The day I thought I discovered something
I'm a little boy who'll one day grow up to be a
wise yet not
benevolent man. To make a head start, I've been trying to figure out the simple yet hard
conjectures, such as
Goldbach's Conjecture or
Sierpinski's Conjecture. They're both to do with primes; I don't know why, I'm not especially attracted to
number theory. In fact, I don't even understand why number theor is such a fuss; what's so cool about integers? But so it is.
So, today (well, yesterday) I was again pondering on that damned problem. I realized that a highschooler like me is very unlikely to solve anything, but hey, you can always try, and it's certainly more interesting than studying swedish. In fact, I thought I had actually made progress, although it turned out to be nothing special after all. For those who don't want to click the link on goldbach's conjecture, I'll say that it simple states that for every even integer x, there are two primes p and q so that p+q=x. Anyways, I picked one integer, S=26, and drew a map of modulos to this with every integer smaller than S, so that on the line 2 of chart I have cross at columns zero, two, four, ... since mod(26,2)=0, at line 3 the cross is at two, five, eight, ... and so on.
Now, I had already figured, if map for S is like this, what does S-T look like? Simple, just move all the crosses t steps left. And so it was. Then I looked at it and knew that those lines that have cross in column zero are the factors of S. From this I knew that if I find a column T with one cross, then S-T must have only one cross in column 0, that cross being S-T's only factor - a prime! Now I knew that if there's only one cross in a column, then S-T must be a prime, and also, the line on which this cross was must be a prime too. I was quite excited about this; it meant that if I could prove that map for every S contained at least one prime column with only one cross, then this conjecture would be proven.
Today (yesterday), I was even more excited when the seemingly random image of crosses suddenly gained form. I realized that it could be drawn geometrically, by drawing lines from the coordinates (s,0) to lower left with angle ratios 1/i, where i is every natural number larger than zero. I contemplated on this, and realized... that I had gone back to starting location. It meant that columns with only one cross were the columns whose distance from the right border is a prime. So, I had to find column T where T is a prime, and distance from right border (S-T) is a prime... umm... back to the starting location, I suppose. Unhappy.
But wait, there more; I didn't give up, although I had succeeded at nothing. I took my TI-89 from the bag, wrote a script to find the primes P,Q for any S. I knew that it had been experimentally proven that there are such primes for any S up to [damn large number here]. But how many such pairs there were? So, I wrote the script to count the solutions and draw a graph.

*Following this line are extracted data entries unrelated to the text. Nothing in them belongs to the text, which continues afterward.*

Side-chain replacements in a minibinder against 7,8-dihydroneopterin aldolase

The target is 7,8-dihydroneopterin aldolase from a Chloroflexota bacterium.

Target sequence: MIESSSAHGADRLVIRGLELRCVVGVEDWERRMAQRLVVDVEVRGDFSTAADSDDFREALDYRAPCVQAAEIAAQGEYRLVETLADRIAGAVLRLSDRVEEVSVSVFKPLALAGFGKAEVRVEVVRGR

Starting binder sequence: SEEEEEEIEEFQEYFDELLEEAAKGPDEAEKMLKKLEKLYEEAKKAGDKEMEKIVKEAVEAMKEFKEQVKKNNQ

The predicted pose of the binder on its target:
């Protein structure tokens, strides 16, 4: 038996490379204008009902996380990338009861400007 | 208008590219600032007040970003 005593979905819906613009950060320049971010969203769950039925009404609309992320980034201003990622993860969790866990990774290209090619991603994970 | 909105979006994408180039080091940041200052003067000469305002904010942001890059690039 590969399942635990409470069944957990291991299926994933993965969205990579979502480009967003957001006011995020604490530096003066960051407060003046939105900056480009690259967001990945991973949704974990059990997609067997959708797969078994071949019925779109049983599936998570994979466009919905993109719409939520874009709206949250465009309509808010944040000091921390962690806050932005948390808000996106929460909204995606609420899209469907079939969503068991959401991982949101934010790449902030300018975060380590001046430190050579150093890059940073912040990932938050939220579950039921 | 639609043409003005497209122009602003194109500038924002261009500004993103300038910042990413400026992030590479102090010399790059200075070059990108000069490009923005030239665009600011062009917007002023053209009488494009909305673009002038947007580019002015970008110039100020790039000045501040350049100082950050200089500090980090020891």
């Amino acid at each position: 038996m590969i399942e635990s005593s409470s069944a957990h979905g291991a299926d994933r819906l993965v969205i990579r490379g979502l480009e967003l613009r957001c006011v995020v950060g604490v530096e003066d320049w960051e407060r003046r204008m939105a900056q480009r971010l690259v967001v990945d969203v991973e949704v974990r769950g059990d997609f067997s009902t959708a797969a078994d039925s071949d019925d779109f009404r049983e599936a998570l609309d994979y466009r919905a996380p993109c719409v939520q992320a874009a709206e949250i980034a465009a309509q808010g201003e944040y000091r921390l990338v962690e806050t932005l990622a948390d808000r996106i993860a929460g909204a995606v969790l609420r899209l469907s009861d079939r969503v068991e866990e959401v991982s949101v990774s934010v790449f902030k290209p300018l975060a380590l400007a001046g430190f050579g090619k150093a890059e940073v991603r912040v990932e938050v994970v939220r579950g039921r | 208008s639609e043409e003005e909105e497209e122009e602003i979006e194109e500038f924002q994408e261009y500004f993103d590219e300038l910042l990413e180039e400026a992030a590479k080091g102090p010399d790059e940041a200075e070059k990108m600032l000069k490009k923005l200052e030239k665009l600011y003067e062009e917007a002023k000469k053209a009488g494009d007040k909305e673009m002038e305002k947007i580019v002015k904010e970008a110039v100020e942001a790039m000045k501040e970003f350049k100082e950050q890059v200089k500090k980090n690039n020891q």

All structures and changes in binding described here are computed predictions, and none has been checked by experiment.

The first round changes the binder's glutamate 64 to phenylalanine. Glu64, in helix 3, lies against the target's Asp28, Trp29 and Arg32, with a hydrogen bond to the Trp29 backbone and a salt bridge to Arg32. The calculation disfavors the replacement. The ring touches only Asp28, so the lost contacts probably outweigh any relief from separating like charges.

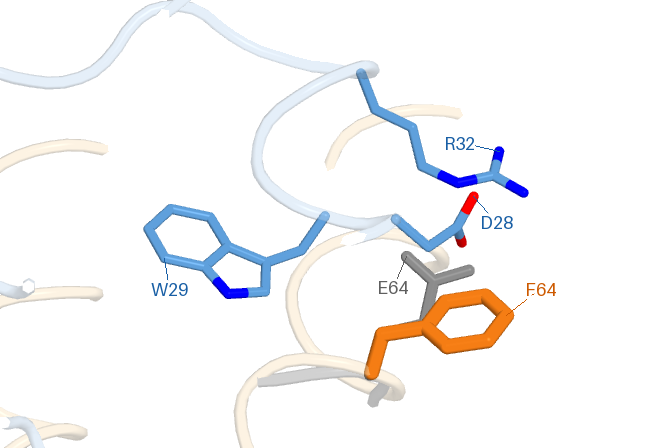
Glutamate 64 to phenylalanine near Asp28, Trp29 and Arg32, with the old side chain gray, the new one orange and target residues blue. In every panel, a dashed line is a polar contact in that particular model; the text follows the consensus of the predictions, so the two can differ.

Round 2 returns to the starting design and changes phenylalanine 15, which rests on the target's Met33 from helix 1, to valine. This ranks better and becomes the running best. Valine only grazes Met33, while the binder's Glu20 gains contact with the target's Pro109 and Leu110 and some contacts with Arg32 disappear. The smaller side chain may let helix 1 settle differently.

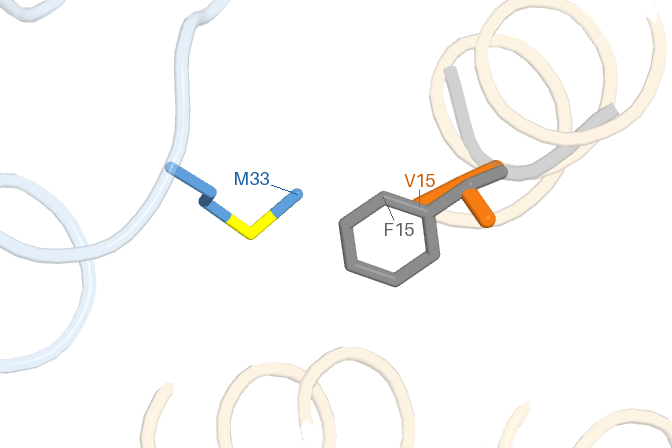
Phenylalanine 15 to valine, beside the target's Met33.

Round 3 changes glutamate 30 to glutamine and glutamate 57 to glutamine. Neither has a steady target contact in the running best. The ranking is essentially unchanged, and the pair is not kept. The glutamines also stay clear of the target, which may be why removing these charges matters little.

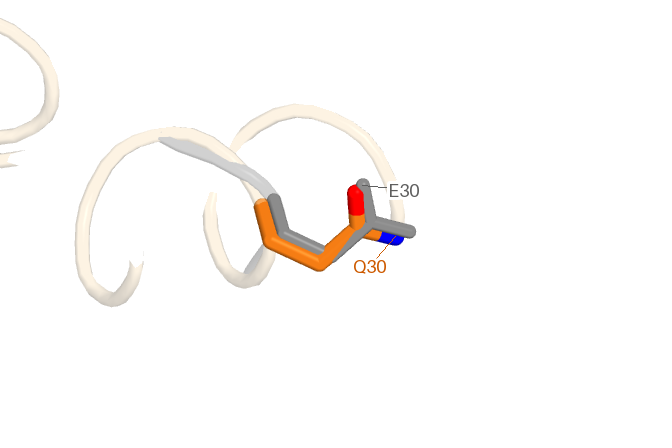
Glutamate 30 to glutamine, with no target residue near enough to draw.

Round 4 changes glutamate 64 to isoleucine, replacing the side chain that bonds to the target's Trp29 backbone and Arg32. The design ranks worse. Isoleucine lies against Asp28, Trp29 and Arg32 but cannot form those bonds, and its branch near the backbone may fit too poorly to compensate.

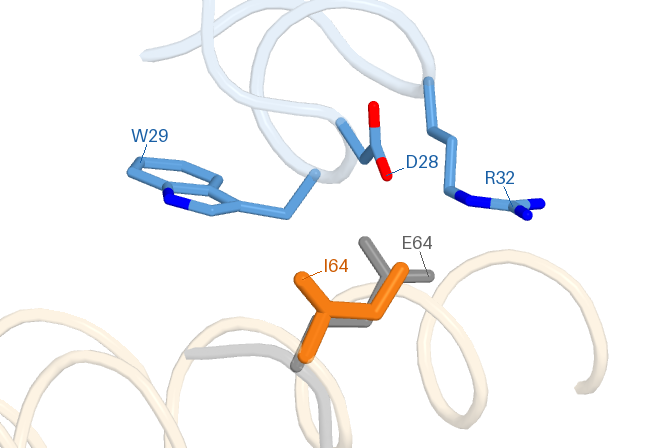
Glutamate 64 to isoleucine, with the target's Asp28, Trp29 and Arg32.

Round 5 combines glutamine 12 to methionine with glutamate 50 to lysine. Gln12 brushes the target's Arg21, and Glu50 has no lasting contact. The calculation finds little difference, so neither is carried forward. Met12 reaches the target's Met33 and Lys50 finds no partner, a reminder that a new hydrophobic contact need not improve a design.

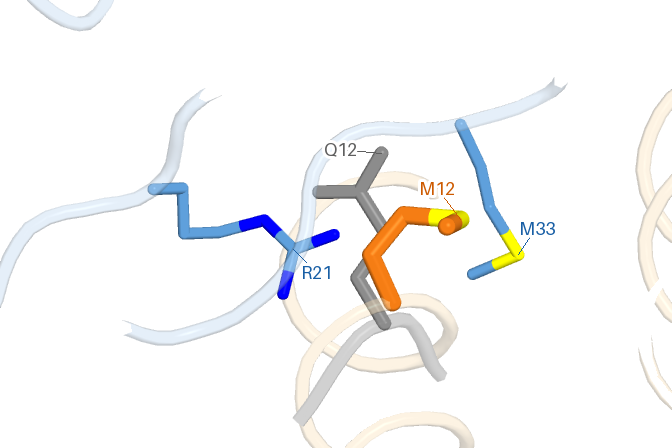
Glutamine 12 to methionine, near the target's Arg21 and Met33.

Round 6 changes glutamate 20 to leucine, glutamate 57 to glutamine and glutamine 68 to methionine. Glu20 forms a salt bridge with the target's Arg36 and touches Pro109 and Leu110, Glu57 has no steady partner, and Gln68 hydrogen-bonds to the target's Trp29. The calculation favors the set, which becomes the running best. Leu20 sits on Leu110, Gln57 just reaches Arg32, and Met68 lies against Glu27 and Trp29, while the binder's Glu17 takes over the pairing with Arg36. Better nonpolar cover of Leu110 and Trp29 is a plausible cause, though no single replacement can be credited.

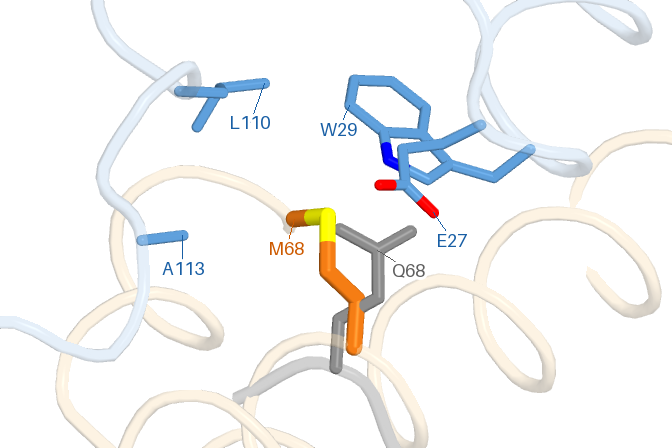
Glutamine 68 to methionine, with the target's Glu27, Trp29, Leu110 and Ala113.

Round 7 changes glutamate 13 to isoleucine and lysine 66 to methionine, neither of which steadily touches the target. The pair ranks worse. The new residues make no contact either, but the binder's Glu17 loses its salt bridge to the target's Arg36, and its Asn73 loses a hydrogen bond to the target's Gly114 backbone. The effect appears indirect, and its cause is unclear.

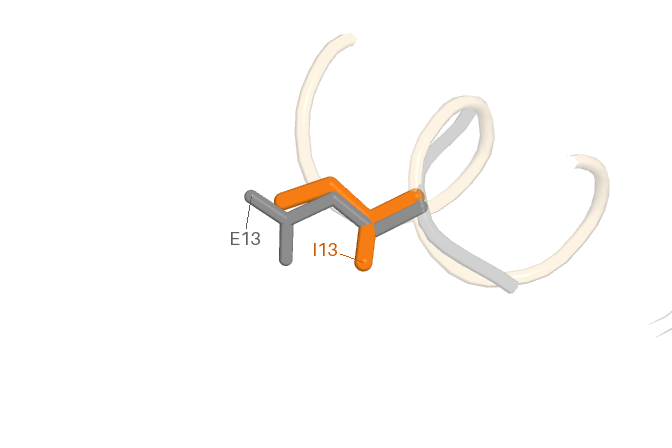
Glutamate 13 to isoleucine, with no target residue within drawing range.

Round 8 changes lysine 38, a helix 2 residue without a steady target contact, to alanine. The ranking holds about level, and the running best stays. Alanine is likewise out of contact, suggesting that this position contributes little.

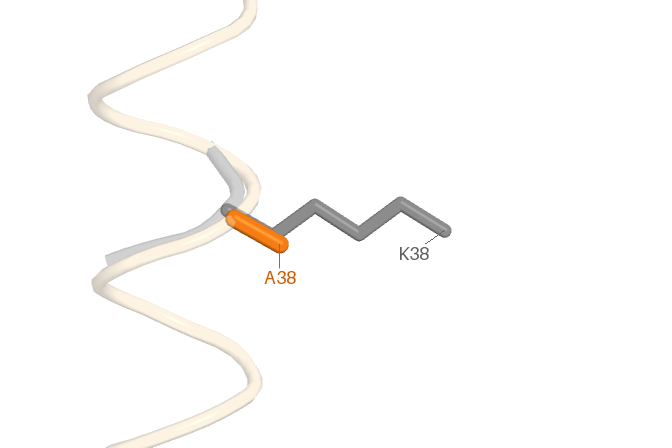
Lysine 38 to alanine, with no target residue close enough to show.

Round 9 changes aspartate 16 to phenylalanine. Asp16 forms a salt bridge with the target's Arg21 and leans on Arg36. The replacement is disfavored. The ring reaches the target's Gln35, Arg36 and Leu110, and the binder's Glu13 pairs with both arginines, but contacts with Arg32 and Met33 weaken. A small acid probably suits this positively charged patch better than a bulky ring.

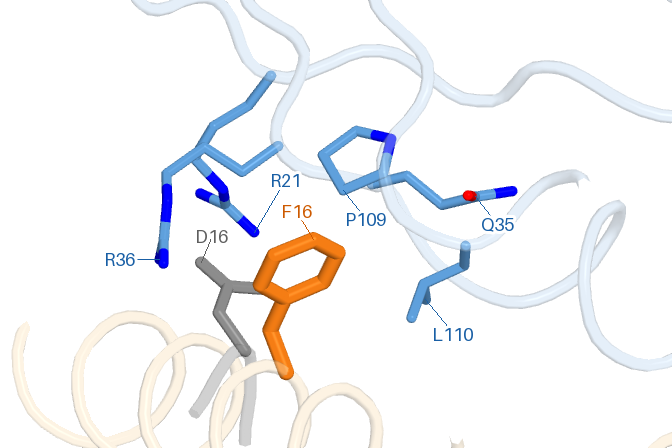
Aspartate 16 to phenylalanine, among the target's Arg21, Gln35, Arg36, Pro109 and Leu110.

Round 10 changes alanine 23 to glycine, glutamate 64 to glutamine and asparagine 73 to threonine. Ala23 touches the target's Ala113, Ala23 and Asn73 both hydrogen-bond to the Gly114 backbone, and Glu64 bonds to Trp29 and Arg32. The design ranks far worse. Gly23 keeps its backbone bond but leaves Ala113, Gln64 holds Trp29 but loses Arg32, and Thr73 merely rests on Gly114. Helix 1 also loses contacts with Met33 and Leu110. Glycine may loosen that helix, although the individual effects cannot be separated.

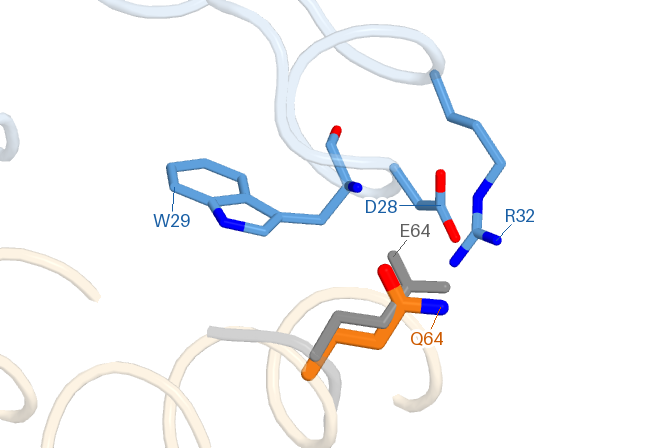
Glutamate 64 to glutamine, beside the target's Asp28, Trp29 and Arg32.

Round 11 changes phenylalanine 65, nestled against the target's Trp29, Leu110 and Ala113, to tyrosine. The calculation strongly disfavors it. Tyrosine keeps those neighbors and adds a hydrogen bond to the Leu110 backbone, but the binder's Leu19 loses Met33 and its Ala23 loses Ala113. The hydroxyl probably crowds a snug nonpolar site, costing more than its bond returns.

It was kind of slow, but I had a whole day, so I let it do its job and studied modernism in literature while the calculator cranked up numbers and plotted them into a graph. The graph turned out to be quite a mess, a cloud of seemingly random dots, but there was shape. And sure enough, when I drew a 10-number moving average, it was apparent that there was shape! This was even more exciting than the previous one; you see, the shape looked very familiar. I remembered once hearing that there are about x/log x primes smaller than x. So, I tried if there would be by average x/log x P,Q-pairs for number x. No, there wasn't, but x/(log x)^2 was indeed very close!
As the rest of the schoolday was over, I went to batmud and asked a friend studying mathematics at university of helsinki. Once I managed to explain it understandably, he agreed that it was interesting. On the bus trip home, I verified that this estimation holds decently for mighty 2*10^3 (2000, but it looks larger that way ;) ) that my TI-89 could check. Exciting! If for some even number x there are about 1/log x primes smaller than x and (1/log x)^2 prime-pairs that sum up to x, then the ratio of the number of these pairs to primes is the same as ratio of primes to integers.
Of course, I was then all the more disappointed when I went looking for optimized prime finder program and instead discovered that someone had figured this, and much more, out a long time ago.
Well, it was fun while it lasted... back to playing StarCraft I guess. Otherwise, today (yesterday) was rather typical day. I liked my horoscope in ilta-sanomat that day, but since I don't believe in horoscopes it won't work. Sad, I really would have wanted it to work.